Phillip squats in the other corner of the truck box, not holding on. That’s the way he likes to ride, proving he can keep his balance in the back of a moving truck. I sit watching the road spool out from under the truck and think about Jimmy Thrasher, with that shock of black hair that like a dog he didn’t bother to push out of his eyes. The way he suddenly spit towards the weeds by the road as we walked to town and said, Girls aren’t worth the dirt they’re made of. I’m not made of dirt, I said. Girls are made from Adam’s rib. Then he squatted right in the road, the way Phillip is squatting now. Can a girl do this? he said. When I squatted beside him he dared me to lift one leg, and I showed him I could and then he let out a shrill, exultant laugh. Ha, ha, dog taking a piss, dog taking a piss, he shouted, and gave me a shove so I toppled over.

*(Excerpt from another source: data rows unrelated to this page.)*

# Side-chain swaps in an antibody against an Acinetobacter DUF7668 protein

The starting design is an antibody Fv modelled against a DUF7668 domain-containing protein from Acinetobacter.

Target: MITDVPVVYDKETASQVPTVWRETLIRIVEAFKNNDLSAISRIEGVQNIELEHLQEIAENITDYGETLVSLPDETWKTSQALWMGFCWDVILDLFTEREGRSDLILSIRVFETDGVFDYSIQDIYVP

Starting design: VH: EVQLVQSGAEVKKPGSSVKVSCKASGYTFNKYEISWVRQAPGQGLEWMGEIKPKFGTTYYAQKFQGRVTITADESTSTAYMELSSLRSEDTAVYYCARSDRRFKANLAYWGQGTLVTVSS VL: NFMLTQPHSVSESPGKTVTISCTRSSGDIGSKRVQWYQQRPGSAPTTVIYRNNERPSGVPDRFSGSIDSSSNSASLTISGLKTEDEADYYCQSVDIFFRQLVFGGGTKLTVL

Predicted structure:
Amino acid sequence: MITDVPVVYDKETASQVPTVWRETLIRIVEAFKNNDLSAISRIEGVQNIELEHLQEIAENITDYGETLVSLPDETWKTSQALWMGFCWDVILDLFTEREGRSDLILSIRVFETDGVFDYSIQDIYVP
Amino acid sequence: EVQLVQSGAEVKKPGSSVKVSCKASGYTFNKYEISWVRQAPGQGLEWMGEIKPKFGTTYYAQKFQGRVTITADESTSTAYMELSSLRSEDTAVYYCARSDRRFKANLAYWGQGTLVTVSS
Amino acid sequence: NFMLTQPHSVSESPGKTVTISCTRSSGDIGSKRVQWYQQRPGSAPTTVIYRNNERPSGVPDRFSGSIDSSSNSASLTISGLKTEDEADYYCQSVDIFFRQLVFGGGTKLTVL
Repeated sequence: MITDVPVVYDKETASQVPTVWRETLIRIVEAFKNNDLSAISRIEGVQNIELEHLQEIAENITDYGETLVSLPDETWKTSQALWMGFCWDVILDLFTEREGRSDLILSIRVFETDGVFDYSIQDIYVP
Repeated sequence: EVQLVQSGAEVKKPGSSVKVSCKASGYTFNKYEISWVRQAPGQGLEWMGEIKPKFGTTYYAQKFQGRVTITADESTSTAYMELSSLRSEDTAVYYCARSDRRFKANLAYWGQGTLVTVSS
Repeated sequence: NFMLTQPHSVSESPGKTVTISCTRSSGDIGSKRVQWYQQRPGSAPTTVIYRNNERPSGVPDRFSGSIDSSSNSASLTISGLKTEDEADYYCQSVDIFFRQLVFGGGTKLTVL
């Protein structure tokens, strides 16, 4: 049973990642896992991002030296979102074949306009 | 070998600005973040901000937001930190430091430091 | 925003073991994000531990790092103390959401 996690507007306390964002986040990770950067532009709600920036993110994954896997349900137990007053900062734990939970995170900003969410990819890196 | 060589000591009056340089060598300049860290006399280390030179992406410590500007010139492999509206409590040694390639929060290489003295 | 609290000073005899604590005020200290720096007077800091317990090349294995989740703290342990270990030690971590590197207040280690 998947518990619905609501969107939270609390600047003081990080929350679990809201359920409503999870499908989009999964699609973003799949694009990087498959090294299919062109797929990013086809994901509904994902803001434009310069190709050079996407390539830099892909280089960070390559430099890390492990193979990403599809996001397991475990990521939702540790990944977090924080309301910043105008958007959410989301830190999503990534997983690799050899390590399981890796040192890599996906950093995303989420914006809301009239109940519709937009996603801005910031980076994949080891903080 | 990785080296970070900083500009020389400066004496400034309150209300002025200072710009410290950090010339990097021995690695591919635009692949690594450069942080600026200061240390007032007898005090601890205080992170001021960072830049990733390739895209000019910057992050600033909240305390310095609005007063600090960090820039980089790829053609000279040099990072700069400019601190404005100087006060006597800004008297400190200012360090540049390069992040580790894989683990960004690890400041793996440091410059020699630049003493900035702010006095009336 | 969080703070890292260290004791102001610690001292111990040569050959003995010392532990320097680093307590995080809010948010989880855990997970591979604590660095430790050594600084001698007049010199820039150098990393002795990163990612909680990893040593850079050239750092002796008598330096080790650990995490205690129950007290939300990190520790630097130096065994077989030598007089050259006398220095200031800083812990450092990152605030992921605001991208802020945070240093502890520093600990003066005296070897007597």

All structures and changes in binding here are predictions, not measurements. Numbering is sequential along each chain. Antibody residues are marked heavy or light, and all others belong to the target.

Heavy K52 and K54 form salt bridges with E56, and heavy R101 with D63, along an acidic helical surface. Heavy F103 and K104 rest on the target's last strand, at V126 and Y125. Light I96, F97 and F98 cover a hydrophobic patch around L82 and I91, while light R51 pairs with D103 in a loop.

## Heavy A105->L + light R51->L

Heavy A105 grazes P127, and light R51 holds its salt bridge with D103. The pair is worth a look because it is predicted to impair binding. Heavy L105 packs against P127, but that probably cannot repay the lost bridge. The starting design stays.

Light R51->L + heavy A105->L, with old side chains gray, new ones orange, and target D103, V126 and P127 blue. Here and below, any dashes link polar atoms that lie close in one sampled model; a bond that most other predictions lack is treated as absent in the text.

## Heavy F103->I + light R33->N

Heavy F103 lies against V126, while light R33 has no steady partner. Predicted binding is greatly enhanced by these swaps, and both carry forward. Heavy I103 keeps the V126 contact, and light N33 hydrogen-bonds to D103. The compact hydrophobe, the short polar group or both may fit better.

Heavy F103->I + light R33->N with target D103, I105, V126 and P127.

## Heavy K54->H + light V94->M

When we get out of the truck at the Parrots’ my mother says to Dad, If you can’t get the tractor, at least go in with Jack on the harrow, and then she takes the sandwiches over to the lunch table where a group of women stands. The sale is well underway. Mrs. Parrot is there, bending the brim of her straw hat down to shield her eyes. Her baby is hanging on to one of her legs, his diaper — a yellow towel — sagging down past his knees. My mother sets the sandwiches on the table. I better leave them covered, she says. All this dust.
Mrs. Parrot laughs. She laughs so no one will feel sorry, so my mother won’t have to say anything about what is happening. The big kids are down at the creek, she says, looking at me.
Your furniture is sure going fast, Mother says.
Some of it’s still in the house, says Mrs. Parrot. We’re taking a lot of it with us. I sold the sideboard, though. It was too big anyway.